◆ **WORK ORDER**: Your task is to repeat exactly the lines below between the line holding "Glycine in place of Asp41, overlaid" and the line holding "Lys35, in a", inclusive, and only those.

Stored data entries:
==============================

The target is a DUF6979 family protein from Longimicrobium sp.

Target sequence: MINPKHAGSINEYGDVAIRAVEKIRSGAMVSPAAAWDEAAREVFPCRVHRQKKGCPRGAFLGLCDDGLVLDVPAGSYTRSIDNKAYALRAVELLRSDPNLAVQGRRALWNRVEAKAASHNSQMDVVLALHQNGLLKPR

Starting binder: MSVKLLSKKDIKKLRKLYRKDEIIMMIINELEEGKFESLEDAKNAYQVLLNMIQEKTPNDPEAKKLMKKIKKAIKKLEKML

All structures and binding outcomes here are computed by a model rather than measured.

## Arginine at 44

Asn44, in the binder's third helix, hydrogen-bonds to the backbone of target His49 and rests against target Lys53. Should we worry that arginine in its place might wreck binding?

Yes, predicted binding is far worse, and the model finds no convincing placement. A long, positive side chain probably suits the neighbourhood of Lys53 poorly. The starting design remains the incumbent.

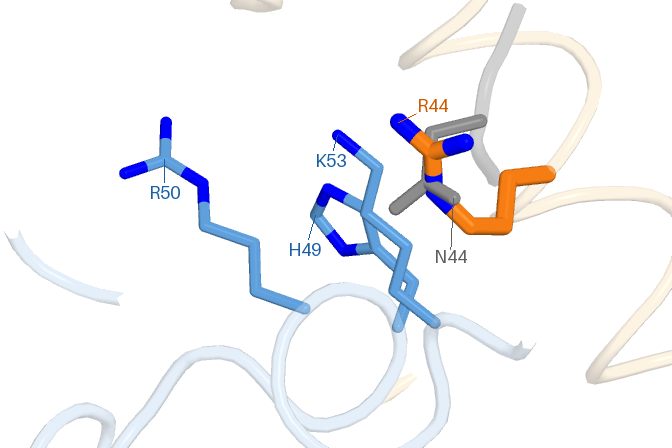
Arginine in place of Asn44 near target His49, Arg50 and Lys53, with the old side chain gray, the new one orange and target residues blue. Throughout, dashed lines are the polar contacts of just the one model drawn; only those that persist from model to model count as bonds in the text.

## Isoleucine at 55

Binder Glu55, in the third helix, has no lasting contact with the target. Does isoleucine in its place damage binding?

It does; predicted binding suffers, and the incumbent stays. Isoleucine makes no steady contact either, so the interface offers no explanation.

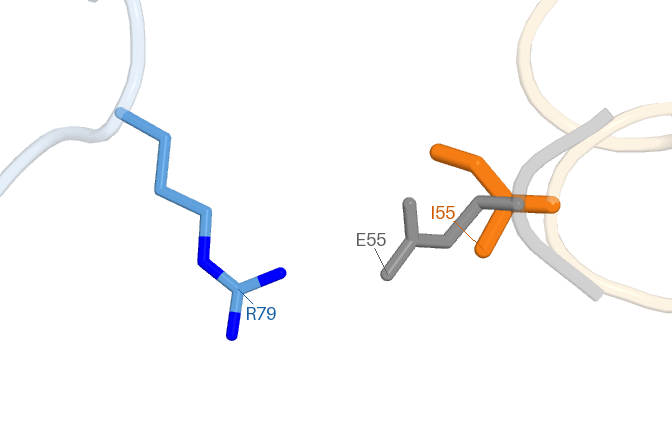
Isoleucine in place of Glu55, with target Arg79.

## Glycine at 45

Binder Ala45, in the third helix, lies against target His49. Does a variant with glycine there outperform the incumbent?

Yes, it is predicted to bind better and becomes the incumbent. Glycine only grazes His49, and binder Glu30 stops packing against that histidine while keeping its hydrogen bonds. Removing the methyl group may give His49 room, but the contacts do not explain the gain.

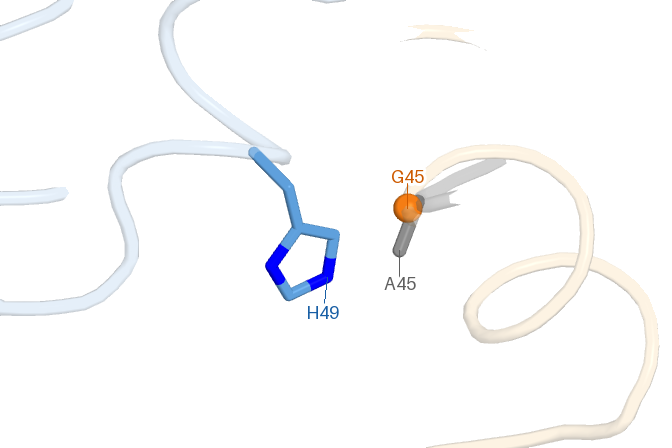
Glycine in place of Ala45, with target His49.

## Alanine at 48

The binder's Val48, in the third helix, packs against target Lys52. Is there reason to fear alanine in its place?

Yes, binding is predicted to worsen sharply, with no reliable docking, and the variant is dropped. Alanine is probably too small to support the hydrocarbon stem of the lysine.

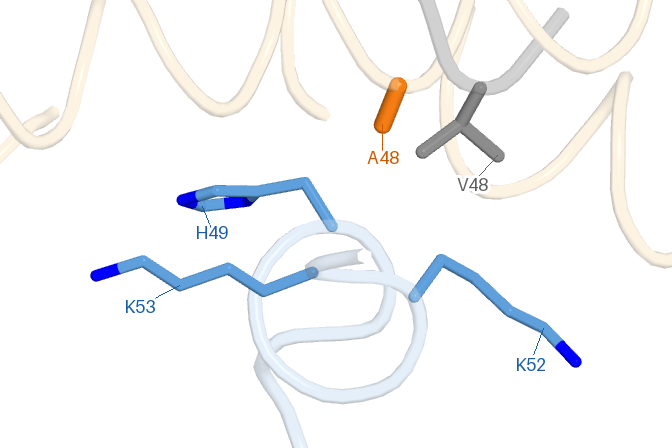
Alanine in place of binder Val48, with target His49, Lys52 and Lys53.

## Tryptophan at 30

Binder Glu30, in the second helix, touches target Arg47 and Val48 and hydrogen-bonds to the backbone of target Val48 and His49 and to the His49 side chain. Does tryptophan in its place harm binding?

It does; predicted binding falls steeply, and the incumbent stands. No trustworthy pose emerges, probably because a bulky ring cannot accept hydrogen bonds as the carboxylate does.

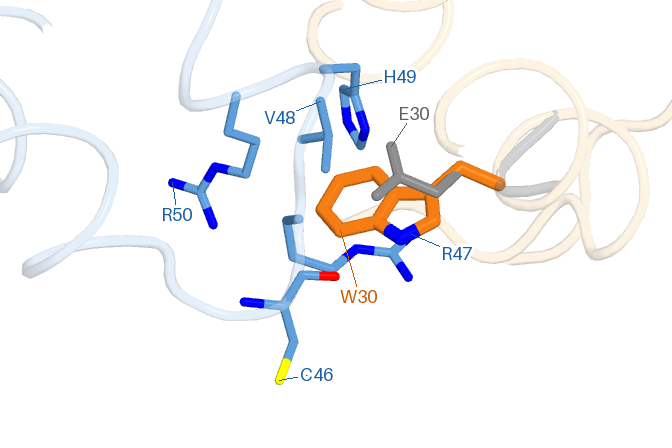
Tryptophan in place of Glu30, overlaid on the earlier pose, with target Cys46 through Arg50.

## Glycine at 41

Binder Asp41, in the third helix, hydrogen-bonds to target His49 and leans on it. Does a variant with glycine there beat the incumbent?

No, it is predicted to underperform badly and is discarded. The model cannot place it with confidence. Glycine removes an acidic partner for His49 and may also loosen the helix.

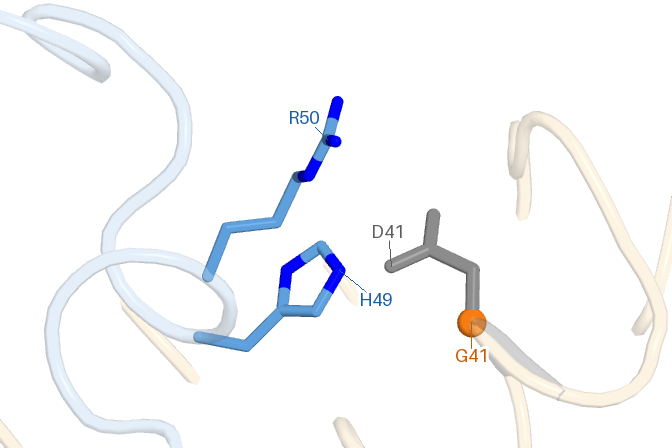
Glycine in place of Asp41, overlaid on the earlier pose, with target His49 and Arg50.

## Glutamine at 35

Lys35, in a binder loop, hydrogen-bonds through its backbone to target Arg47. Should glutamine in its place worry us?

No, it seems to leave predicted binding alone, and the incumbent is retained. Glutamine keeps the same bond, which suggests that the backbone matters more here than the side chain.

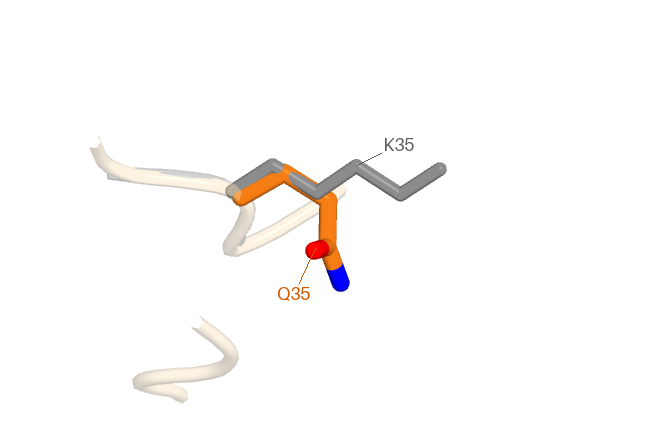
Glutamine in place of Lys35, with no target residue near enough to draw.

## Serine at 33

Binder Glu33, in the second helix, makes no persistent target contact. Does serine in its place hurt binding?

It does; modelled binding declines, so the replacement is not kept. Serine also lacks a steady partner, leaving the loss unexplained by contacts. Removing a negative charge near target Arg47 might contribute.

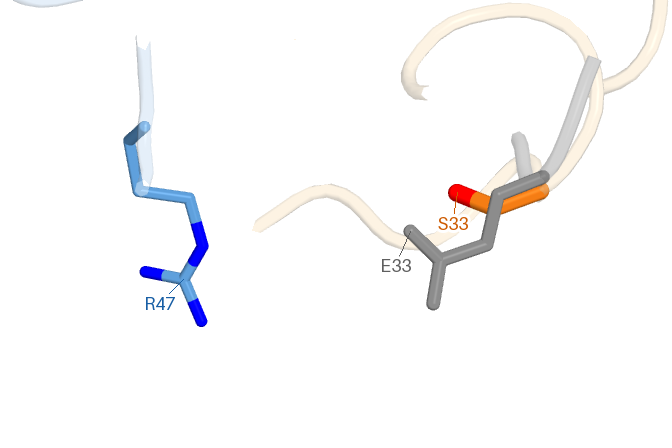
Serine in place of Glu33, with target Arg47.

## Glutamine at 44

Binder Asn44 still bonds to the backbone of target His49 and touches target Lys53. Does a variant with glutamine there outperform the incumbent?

==============================

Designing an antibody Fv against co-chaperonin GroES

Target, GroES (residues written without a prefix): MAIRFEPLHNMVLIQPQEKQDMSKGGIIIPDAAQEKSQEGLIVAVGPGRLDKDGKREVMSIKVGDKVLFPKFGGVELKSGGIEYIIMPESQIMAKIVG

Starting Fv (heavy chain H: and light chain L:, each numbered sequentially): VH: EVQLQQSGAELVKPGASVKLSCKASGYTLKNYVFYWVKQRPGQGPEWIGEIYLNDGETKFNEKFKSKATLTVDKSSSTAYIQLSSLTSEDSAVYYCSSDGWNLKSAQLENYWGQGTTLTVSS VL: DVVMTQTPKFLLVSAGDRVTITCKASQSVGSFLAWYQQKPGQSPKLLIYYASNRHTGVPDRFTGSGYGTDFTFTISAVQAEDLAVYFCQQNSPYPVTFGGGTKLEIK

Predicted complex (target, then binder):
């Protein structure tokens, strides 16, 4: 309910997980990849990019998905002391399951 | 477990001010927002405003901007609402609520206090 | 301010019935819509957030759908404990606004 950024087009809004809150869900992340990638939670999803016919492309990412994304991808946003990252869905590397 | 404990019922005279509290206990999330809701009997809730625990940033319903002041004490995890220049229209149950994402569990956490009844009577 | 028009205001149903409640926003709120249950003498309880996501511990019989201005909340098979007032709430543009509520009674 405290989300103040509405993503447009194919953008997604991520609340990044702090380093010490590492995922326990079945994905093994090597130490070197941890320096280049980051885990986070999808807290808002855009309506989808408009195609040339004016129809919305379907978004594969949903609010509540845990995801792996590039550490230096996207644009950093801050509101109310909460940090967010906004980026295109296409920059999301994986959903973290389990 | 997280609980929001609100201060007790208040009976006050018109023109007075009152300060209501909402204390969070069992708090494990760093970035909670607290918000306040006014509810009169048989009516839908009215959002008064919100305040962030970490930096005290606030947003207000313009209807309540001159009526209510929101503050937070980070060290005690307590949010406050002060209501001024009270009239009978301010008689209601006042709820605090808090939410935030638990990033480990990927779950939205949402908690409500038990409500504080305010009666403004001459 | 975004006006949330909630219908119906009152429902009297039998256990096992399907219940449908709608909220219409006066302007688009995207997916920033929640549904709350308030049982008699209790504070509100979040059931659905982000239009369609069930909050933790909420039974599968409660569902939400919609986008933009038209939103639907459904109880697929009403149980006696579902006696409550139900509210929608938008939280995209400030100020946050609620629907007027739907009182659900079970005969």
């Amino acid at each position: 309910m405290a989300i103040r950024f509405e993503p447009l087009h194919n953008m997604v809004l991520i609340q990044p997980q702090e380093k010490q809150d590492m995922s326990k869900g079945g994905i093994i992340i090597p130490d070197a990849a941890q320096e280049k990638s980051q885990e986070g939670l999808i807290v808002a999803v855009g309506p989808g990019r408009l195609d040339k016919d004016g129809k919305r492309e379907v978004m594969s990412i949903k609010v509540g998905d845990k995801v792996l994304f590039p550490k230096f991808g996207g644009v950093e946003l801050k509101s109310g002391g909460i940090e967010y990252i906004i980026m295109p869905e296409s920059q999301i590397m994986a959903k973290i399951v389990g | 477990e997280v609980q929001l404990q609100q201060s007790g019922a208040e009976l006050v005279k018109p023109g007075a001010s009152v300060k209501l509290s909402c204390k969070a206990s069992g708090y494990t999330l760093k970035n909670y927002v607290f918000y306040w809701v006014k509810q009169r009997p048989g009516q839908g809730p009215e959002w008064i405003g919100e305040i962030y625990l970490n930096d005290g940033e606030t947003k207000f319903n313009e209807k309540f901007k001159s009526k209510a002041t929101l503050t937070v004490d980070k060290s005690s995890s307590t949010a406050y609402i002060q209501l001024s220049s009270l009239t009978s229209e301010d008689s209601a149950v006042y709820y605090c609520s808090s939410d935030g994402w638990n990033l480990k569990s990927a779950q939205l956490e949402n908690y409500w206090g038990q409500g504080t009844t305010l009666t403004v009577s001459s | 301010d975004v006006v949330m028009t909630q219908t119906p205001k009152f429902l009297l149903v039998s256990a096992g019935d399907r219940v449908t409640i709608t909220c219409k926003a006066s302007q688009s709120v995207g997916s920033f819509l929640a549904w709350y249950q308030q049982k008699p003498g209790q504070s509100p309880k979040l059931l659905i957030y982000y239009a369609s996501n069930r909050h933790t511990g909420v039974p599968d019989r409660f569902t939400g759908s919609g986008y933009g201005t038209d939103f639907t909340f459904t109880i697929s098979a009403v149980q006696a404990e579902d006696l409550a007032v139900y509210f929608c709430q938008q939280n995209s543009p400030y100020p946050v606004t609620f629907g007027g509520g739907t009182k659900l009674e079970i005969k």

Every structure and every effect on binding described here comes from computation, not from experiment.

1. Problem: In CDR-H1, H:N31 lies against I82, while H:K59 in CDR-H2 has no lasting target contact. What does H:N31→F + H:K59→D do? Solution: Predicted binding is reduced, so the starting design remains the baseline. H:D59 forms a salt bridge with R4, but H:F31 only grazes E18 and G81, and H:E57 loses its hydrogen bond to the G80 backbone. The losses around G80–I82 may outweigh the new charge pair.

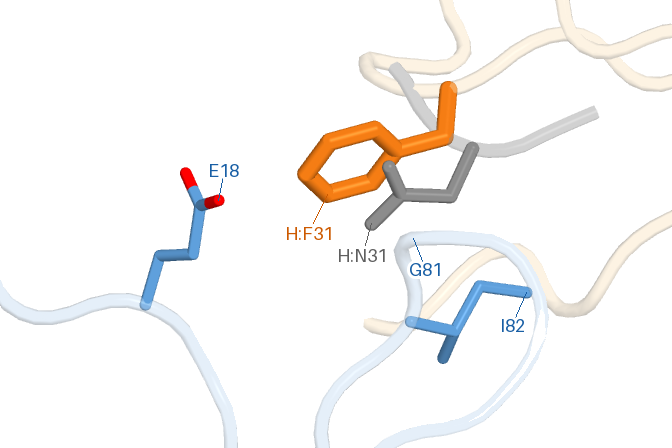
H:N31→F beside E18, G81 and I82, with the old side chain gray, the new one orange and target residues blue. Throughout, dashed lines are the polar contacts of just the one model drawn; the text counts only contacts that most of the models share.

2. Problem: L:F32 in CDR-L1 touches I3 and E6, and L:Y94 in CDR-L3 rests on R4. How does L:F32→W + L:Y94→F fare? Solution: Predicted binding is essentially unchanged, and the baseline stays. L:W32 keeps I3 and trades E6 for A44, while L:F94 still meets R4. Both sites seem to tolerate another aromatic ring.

==============================

◆ **RESPONSE TO THIS EXERCISE**:
Glycine in place of Asp41, overlaid on the earlier pose, with target His49 and Arg50.

## Glutamine at 35

Lys35, in a binder loop, hydrogen-bonds through its backbone to target Arg47. Should glutamine in its place worry us?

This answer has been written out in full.